79 Background: Ramucirumab (RAM) showed significantly improved survivals of gastric cancer in the second line with paclitaxel or single use. It is known that RAM causes pharmacodynamic changes of plasma VEGF-A family levels during treatment. However, its clinical significance is still unclear. The aim of this study is to reveal the changes of plasma biomarker levels until disease progression, and to examine associations between plasma biomarker levels at disease progression and survival after RAM treatment failure. Methods: Plasma samples were collected at three points: base line, day 8, and disease progression. Nine kinds of plasma biomarker related to angiogenesis: VEGF-A, C, D, PlGF, sVEGFR-1, 2, Neuropilin-1 (NRP1), Angiopietin-1, and SDF-1α, were measured by means of ELISA. The dynamics of plasma biomarkers were compared using the ANOVA. Patients were dichotomized by optimal cut-off value in each biomarker. Survival after RAM treatment failure was estimated by Kaplan-Maier methods and compared by log-rank test. Results: Plasma samples were collected from 21 patients. Median age was 67 y.o and female was dominant (57%). Plasma VEGF-A and PlGF levels sharply increased at day 8 and these higher plasma levels were sustained until disease progression: the median VEGF-A and PlGF levels at baseline, day 8, and disease progression were 20.2, 350.2, and 596.7 pg/ml for VEGF-A (p<0.001) and 10.5, 223.4, and 261.1 pg/ml for PlGF (p<0.001), respectively.
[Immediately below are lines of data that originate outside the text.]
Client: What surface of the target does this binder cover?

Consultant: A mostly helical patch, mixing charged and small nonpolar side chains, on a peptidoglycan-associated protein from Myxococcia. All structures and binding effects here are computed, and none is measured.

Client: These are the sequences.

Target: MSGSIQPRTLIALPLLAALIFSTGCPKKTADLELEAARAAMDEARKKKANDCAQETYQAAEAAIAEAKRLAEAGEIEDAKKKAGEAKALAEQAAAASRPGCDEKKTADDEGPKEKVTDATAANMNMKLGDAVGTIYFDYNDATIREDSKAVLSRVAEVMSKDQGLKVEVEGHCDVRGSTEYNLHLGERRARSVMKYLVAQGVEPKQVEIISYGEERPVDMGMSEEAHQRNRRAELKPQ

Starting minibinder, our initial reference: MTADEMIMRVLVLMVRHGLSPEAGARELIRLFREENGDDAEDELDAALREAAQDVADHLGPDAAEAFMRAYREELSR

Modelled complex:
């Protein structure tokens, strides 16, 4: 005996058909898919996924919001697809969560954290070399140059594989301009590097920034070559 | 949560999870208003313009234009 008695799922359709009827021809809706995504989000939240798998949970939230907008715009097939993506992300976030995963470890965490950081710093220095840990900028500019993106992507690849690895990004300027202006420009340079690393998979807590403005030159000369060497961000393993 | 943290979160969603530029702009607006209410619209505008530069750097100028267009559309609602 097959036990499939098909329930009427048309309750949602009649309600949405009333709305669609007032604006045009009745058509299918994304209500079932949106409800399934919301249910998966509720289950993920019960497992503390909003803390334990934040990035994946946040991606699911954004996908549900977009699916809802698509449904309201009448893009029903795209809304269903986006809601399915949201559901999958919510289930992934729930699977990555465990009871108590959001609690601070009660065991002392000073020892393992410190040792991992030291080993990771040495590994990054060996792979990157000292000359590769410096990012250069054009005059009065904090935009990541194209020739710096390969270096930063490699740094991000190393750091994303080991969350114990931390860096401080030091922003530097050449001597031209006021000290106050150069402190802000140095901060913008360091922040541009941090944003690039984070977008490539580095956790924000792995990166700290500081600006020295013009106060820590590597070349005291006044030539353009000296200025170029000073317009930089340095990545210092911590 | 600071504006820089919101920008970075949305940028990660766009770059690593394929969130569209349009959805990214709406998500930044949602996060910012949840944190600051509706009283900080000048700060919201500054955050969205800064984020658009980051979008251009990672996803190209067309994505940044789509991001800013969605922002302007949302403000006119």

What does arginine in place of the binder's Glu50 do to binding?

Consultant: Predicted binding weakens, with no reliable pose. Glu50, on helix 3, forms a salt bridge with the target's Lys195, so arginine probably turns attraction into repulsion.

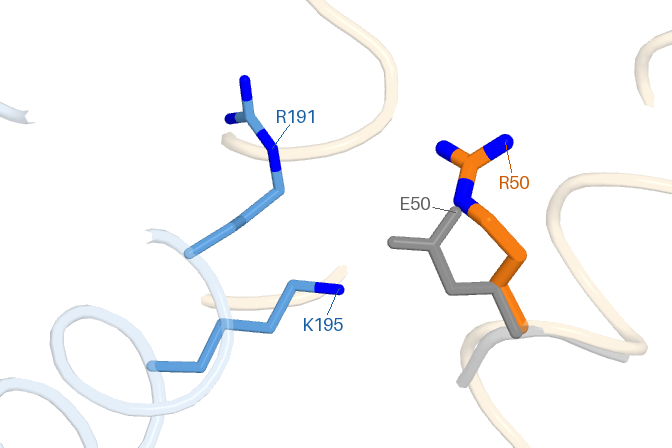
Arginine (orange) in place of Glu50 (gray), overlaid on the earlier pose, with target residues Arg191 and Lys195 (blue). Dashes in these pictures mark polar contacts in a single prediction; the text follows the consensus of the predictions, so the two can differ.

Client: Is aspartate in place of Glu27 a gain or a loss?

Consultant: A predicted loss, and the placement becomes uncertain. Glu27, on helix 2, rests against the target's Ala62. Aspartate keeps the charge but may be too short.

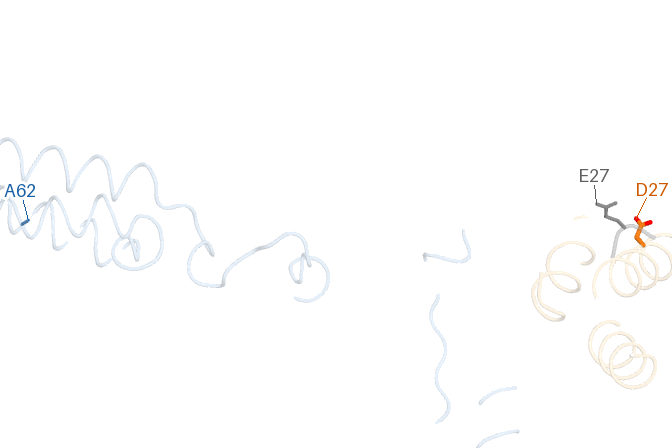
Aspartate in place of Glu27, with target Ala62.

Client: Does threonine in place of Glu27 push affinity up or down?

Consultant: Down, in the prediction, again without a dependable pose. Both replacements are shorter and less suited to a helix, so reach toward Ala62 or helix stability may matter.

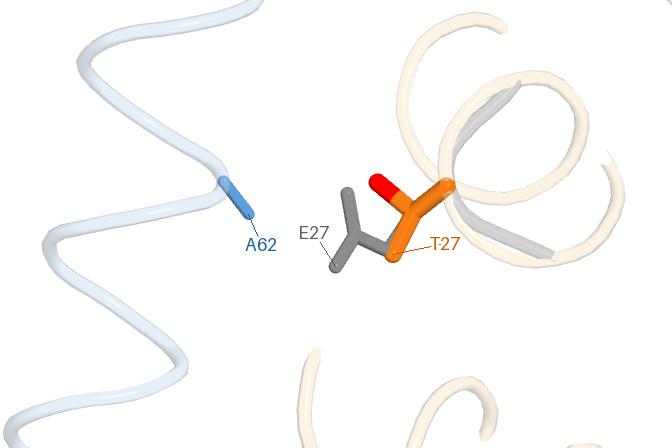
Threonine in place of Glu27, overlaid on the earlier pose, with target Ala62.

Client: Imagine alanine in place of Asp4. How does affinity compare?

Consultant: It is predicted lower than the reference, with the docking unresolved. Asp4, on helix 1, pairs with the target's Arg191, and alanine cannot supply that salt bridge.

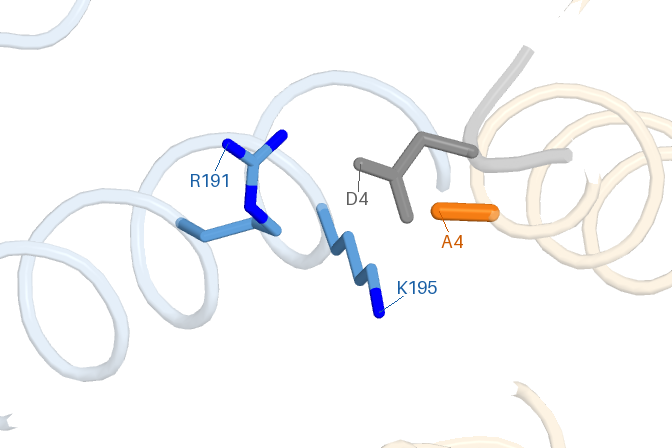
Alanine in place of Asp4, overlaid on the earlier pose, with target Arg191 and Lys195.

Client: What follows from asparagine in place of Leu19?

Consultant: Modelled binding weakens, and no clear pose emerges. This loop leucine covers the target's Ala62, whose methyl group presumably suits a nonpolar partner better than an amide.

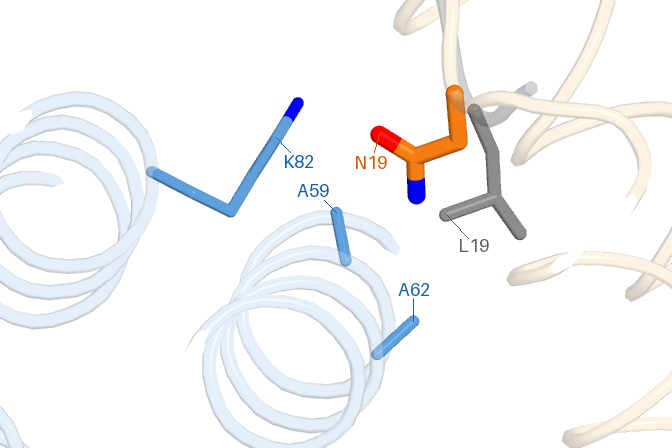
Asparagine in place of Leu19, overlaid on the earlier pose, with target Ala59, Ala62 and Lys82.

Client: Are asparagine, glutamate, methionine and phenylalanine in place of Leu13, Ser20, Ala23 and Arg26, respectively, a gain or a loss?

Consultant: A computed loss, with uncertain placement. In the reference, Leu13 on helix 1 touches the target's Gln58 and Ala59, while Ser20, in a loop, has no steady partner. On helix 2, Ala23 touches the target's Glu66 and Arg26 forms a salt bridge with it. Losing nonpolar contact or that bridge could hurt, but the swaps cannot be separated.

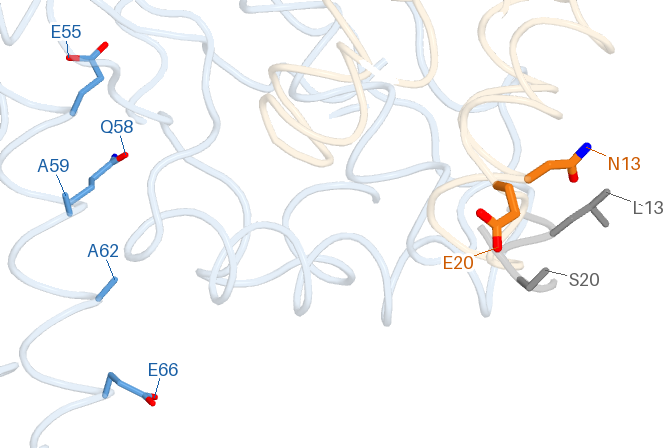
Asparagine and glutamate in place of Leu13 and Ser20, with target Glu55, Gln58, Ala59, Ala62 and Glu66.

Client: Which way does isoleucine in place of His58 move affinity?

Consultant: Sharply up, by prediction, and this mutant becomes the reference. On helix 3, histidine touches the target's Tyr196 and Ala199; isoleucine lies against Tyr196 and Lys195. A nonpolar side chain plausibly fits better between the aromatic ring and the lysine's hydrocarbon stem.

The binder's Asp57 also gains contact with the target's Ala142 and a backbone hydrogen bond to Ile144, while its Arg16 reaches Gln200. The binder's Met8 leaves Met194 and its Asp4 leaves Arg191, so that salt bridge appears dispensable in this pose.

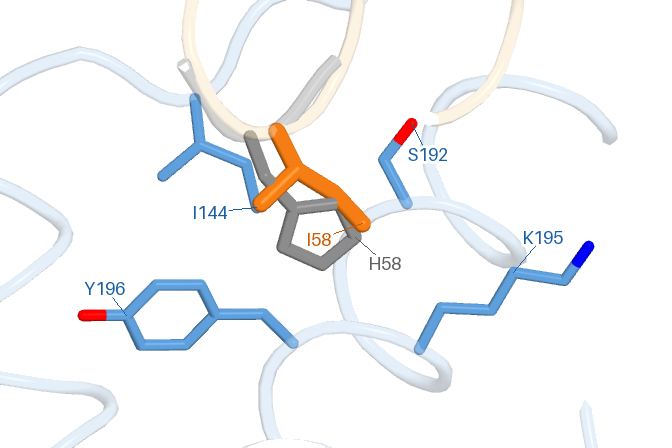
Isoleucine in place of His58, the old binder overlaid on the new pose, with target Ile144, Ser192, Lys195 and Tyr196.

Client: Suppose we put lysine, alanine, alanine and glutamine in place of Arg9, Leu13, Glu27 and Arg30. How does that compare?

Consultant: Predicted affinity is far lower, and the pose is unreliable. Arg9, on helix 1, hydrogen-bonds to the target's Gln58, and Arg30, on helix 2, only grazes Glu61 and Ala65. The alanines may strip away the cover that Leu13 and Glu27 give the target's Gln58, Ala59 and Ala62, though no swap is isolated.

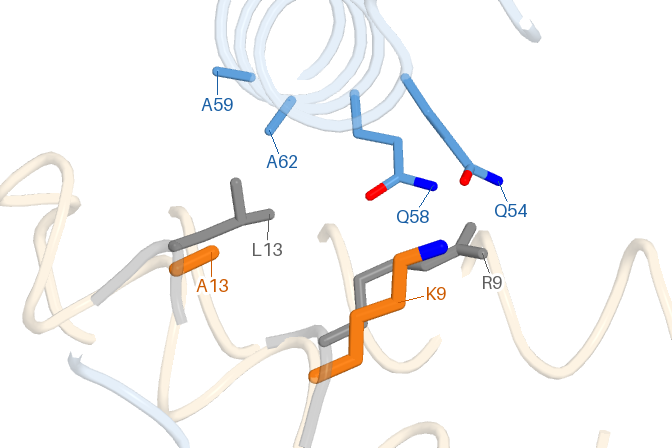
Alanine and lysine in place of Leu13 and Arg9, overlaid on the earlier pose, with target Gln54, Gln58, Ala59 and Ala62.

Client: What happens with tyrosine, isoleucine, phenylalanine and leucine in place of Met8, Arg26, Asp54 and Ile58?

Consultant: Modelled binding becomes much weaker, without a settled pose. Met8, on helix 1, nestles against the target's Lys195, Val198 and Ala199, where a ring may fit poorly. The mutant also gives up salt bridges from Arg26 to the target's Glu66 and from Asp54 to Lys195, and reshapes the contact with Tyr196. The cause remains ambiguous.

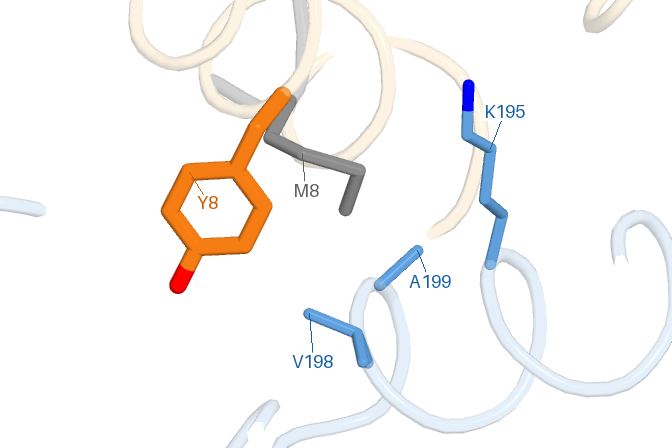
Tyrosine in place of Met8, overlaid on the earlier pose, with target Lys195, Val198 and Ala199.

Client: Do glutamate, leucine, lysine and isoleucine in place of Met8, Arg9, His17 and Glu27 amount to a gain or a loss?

Conversely, plasma NRP1 levels consistently decreased during treatment course: the median NRP1 levels at baseline, day 8, and disease progression were 444.3, 309.2, and 230.9 mg/ml (p=0.001). The median survival after disease progression was 3.1 months (95%CI 2.5-3.7). Patients with higher VEGF-A and NRP1 levels showed shorter survival with 4.5 vs. 0.9 months (HR 3.15 95%CI 1.6-6.4 p<0.001) for VEGF-A and 8.8 vs. 2.6 months (HR 2.92 95% CI 1.4-6.3 p=0.002) for NRP1. Conclusions: Our data suggest that not only a clue of mechanism of acquired resistance of RAM but necessity of new treatment strategy after RAM treatment failure. Further understanding of molecular correlates and clinical validation are warranted.